Лора Белоиван – художник, журналист и писатель, финалист литературной премии НОС и Довлатовской премии.Южнорусское Овчарово – место странное и расположено черт знает где. Если поехать на север от Владивостока, и не обращать внимание на дорожные знаки и разметку, попадешь в деревню, где деревья ревнуют, мертвые работают, избы топят тьмой, и филина не на кого оставить. Так все и будет, в самом деле? Конечно. Это только кажется, что не каждый может проснутся среди чудес. На самом деле каждый именно это и делает, день за днем.

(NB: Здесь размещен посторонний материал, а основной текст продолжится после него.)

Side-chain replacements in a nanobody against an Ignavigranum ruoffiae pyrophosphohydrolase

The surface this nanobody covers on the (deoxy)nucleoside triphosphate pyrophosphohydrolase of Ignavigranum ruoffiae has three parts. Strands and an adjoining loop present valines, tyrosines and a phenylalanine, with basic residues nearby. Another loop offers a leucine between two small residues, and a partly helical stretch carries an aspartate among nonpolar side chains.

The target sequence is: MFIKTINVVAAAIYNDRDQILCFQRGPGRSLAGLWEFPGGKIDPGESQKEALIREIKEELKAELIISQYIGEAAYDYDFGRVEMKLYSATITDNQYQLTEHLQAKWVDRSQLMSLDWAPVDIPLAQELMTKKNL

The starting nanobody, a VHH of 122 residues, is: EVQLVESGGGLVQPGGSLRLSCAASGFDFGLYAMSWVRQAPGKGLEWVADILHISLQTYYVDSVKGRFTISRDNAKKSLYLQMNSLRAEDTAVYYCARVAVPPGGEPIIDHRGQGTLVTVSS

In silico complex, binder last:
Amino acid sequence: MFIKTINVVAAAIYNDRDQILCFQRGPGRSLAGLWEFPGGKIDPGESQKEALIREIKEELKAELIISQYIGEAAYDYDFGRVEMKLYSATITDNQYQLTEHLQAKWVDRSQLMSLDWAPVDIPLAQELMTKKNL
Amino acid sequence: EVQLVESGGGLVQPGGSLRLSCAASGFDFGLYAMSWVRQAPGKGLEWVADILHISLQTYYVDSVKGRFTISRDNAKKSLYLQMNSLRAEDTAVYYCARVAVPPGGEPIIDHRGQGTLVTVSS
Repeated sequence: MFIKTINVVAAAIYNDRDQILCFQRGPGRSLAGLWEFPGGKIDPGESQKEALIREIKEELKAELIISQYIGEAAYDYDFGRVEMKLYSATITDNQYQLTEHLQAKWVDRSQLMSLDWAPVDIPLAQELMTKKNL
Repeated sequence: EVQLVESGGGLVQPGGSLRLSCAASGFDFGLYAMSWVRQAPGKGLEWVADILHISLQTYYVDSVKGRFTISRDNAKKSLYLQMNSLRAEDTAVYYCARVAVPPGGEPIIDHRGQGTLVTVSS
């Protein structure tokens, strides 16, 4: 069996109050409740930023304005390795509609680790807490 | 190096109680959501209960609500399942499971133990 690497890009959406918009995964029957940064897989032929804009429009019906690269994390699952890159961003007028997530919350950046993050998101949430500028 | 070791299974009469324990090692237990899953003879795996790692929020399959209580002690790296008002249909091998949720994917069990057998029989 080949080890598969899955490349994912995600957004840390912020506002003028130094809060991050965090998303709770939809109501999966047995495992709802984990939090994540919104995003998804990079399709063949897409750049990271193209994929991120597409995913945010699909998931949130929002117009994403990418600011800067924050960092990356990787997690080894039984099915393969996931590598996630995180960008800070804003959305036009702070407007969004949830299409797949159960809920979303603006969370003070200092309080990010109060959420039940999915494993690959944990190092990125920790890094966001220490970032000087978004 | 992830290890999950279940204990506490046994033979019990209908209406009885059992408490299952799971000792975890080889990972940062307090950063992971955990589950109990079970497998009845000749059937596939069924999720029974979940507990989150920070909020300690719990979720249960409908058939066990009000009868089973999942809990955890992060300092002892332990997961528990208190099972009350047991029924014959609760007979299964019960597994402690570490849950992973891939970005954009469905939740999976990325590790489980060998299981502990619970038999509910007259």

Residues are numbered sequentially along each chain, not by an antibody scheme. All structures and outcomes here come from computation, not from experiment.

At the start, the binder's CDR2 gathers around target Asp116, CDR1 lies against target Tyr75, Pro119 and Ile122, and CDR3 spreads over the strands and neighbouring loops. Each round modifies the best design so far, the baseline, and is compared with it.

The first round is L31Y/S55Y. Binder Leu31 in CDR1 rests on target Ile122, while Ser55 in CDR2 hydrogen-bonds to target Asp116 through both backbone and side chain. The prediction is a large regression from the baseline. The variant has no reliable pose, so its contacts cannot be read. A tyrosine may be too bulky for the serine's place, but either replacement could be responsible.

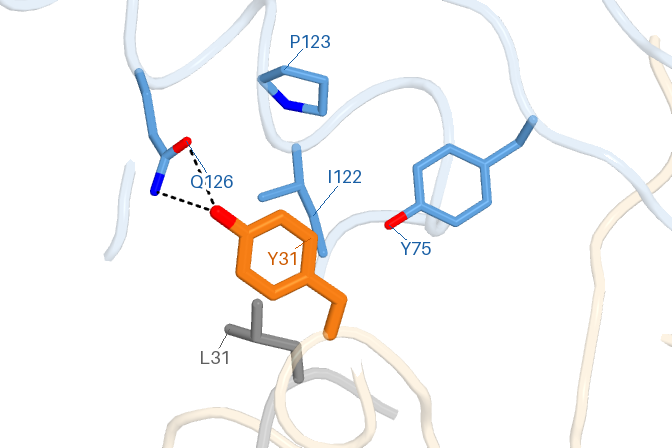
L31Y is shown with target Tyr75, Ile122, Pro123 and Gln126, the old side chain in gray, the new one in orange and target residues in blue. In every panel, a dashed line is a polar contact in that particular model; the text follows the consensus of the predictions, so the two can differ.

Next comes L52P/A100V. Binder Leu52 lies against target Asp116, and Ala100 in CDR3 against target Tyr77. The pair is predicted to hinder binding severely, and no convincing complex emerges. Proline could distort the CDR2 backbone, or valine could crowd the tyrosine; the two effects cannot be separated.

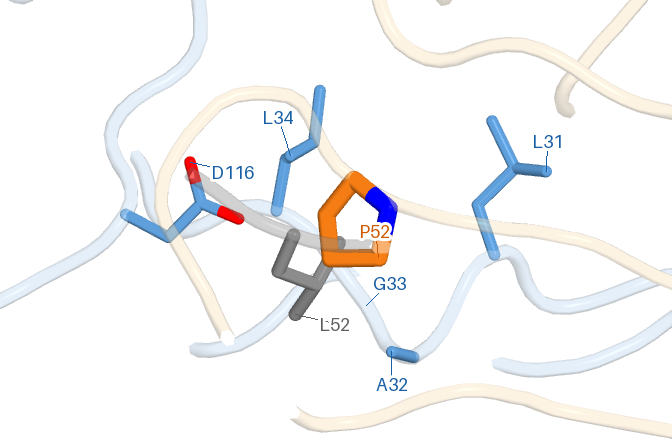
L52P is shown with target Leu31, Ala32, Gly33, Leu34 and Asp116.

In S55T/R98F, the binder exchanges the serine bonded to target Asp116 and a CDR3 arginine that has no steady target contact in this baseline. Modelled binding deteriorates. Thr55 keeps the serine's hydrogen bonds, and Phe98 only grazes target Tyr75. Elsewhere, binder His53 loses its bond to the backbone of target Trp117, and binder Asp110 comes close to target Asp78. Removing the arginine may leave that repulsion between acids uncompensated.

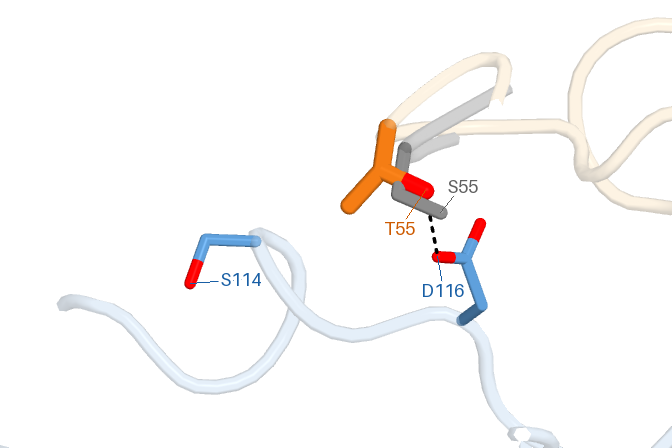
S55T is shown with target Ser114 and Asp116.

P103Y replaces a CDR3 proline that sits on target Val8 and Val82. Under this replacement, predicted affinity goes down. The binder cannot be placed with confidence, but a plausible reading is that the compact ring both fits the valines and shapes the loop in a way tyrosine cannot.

Петр Алешковский (р. 1957) – прозаик, историк. Лауреат премии «Русский Букер» за роман «Крепость».Юноша из заштатного городка Даниил Хорев («Жизнеописание Хорька») – сирота, беспризорник, наделенный особым чутьем, которое не дает ему пропасть ни в таежных странствиях, ни в городских лабиринтах. Медсестра Вера («Рыба»), сбежавшая в девяностые годы из ставшей опасной для русских Средней Азии, обладает способностью помогать больным внутренней молитвой. Две истории – «святого разбойника» и простодушной бессребреницы – рассказываются автором почти как жития праведников, хотя сами герои об этом и не помышляют.«Седьмой чемоданчик» – повесть-воспоминание, написанная на пределе искренности, но «в истории всегда остаются двери, наглухо закрытые даже для самого пишущего»…

Роман известного шведского писателя написан от лица смертельно больного человека, который знает, что его дни сочтены. Книга исполнена проникновенности и тонкой наблюдательности в изображении борьбы и страдания, отчаяния и конечно же надежды.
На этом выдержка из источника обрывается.